- [Your goal]
Beginning with the line containing "Each trial modifies" and ending with the line containing "F33→S with target A213, A216 and E217.", write out each line of the records below exactly; pictures and lines outside that range are left out.

Extracted records
▼
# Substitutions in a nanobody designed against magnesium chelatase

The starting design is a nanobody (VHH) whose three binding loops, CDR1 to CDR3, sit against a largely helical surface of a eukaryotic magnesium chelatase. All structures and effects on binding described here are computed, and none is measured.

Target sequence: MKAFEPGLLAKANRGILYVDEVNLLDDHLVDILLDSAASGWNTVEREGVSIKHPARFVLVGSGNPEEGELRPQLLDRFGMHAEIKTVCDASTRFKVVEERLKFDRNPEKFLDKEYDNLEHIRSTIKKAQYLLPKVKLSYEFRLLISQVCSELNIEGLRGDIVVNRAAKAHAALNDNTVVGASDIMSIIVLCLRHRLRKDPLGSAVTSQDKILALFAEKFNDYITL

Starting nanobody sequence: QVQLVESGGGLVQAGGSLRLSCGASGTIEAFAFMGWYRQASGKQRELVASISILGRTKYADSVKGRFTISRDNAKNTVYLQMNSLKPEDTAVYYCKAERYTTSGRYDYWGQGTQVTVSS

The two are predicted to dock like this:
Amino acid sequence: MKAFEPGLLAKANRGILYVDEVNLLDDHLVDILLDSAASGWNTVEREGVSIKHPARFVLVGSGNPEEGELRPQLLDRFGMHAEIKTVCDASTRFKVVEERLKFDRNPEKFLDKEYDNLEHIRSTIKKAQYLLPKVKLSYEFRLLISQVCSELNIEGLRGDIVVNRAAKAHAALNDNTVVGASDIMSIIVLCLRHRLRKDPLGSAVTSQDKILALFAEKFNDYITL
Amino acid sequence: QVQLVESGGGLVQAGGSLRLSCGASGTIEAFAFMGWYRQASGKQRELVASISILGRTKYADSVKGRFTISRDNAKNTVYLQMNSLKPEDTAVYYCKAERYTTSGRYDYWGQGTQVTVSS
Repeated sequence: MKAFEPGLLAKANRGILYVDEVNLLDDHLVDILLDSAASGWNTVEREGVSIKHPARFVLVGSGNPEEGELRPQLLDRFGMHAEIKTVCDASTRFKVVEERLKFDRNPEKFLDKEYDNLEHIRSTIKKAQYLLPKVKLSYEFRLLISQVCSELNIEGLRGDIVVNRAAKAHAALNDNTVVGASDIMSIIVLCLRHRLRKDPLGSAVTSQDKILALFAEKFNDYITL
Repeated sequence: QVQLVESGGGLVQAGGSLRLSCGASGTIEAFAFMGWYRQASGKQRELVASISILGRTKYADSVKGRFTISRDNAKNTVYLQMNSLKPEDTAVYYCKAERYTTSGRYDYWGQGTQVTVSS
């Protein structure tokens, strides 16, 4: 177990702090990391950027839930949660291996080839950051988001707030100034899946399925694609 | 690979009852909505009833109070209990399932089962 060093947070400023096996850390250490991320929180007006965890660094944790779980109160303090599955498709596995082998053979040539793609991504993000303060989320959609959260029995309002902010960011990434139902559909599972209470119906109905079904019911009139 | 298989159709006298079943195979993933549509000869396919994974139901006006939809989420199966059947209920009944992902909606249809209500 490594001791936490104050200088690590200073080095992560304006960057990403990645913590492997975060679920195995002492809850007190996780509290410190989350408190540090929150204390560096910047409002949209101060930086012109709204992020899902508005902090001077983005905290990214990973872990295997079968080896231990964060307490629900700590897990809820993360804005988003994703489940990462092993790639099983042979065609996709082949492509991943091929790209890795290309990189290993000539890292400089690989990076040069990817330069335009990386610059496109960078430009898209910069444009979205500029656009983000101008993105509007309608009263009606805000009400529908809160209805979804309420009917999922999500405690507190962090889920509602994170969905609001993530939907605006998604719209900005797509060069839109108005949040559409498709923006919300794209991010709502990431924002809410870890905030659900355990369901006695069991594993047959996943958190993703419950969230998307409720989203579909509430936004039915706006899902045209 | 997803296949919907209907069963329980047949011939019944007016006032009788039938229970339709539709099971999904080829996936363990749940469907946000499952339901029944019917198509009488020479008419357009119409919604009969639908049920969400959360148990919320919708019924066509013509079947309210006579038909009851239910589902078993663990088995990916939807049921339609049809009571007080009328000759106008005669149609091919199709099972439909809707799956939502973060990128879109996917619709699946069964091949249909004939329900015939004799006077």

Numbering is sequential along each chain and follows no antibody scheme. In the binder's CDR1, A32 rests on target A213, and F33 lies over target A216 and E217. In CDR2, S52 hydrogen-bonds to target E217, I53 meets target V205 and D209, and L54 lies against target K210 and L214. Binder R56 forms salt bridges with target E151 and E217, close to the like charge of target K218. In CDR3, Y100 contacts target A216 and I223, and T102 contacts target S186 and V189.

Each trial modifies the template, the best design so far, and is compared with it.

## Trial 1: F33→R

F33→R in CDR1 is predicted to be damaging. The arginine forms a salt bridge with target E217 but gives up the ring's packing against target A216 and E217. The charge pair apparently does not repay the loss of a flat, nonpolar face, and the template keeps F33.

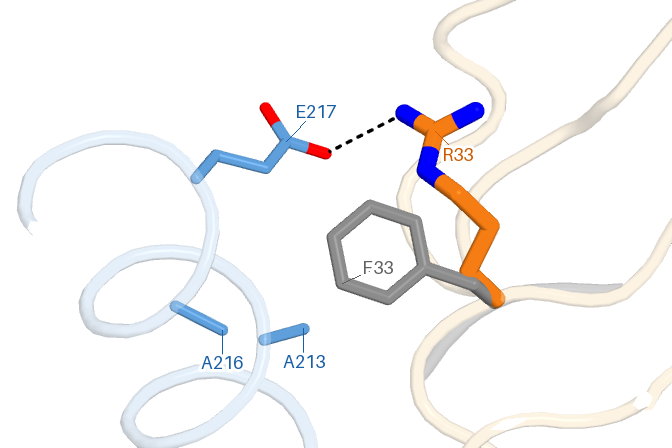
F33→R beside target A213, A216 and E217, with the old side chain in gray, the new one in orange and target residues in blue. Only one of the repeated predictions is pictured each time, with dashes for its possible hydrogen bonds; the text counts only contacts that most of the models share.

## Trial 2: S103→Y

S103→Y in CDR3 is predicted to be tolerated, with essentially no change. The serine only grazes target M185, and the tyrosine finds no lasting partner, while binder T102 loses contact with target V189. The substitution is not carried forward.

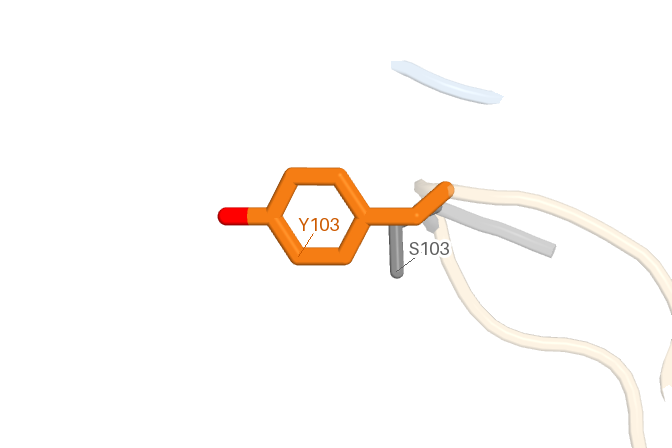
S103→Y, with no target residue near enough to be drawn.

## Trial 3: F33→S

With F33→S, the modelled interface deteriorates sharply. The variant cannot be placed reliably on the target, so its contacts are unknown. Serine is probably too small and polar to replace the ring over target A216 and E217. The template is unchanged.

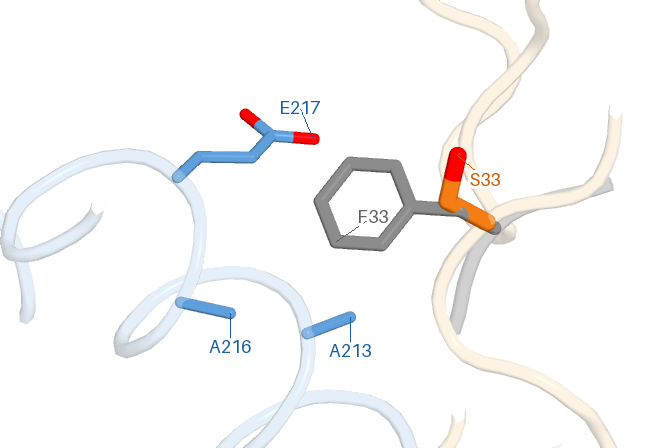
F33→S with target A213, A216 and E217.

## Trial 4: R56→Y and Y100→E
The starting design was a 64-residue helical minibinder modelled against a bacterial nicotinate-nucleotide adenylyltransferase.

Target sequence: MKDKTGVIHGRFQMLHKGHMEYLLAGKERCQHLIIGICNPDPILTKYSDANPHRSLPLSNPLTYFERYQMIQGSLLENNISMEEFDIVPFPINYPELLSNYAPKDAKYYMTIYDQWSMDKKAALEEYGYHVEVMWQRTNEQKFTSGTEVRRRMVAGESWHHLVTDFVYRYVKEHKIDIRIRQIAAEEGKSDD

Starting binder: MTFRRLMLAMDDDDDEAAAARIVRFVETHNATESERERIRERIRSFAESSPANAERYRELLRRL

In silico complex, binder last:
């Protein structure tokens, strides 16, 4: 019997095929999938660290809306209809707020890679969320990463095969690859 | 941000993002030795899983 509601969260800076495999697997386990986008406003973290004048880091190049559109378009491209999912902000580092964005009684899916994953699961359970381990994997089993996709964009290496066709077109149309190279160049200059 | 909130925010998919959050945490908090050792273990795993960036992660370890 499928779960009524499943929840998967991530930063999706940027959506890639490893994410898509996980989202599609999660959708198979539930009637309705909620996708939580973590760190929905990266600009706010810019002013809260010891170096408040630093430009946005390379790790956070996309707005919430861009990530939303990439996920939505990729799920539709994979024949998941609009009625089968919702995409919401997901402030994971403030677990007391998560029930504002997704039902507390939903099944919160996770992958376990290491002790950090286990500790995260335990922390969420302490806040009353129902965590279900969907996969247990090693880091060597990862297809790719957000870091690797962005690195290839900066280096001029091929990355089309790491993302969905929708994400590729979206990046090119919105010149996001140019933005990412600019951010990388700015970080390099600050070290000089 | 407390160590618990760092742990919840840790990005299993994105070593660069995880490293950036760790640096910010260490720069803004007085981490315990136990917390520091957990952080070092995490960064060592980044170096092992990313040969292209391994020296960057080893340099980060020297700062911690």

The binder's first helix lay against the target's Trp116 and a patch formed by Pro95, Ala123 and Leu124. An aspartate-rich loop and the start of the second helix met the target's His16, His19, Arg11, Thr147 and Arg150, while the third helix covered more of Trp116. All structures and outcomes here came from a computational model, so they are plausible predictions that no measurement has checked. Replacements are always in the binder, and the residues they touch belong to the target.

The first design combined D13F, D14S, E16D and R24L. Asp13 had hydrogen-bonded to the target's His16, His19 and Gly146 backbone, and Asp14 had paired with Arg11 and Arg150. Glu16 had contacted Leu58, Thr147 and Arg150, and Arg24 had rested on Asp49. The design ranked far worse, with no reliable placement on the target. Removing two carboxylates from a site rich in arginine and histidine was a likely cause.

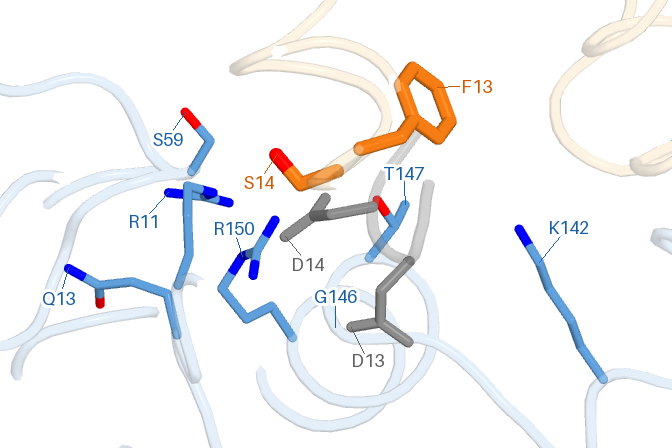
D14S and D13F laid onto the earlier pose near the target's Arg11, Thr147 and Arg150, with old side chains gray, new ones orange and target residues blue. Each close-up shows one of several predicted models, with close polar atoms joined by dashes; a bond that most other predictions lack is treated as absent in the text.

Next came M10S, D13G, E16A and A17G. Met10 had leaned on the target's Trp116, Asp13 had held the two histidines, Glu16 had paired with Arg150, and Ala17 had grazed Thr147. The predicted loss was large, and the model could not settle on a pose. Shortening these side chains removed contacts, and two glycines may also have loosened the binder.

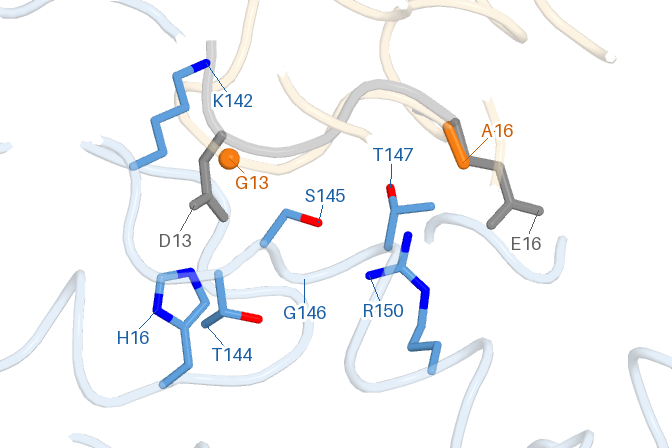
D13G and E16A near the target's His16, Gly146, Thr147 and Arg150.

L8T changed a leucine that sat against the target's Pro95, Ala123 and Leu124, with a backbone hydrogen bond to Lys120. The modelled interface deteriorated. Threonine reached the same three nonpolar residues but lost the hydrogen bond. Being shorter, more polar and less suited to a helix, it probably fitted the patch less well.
▲
- [Solved problem]
Each trial modifies the template, the best design so far, and is compared with it.

## Trial 1: F33→R

F33→R in CDR1 is predicted to be damaging. The arginine forms a salt bridge with target E217 but gives up the ring's packing against target A216 and E217. The charge pair apparently does not repay the loss of a flat, nonpolar face, and the template keeps F33.

F33→R beside target A213, A216 and E217, with the old side chain in gray, the new one in orange and target residues in blue. Only one of the repeated predictions is pictured each time, with dashes for its possible hydrogen bonds; the text counts only contacts that most of the models share.

## Trial 2: S103→Y

S103→Y in CDR3 is predicted to be tolerated, with essentially no change. The serine only grazes target M185, and the tyrosine finds no lasting partner, while binder T102 loses contact with target V189. The substitution is not carried forward.

S103→Y, with no target residue near enough to be drawn.

## Trial 3: F33→S

With F33→S, the modelled interface deteriorates sharply. The variant cannot be placed reliably on the target, so its contacts are unknown. Serine is probably too small and polar to replace the ring over target A216 and E217. The template is unchanged.

F33→S with target A213, A216 and E217.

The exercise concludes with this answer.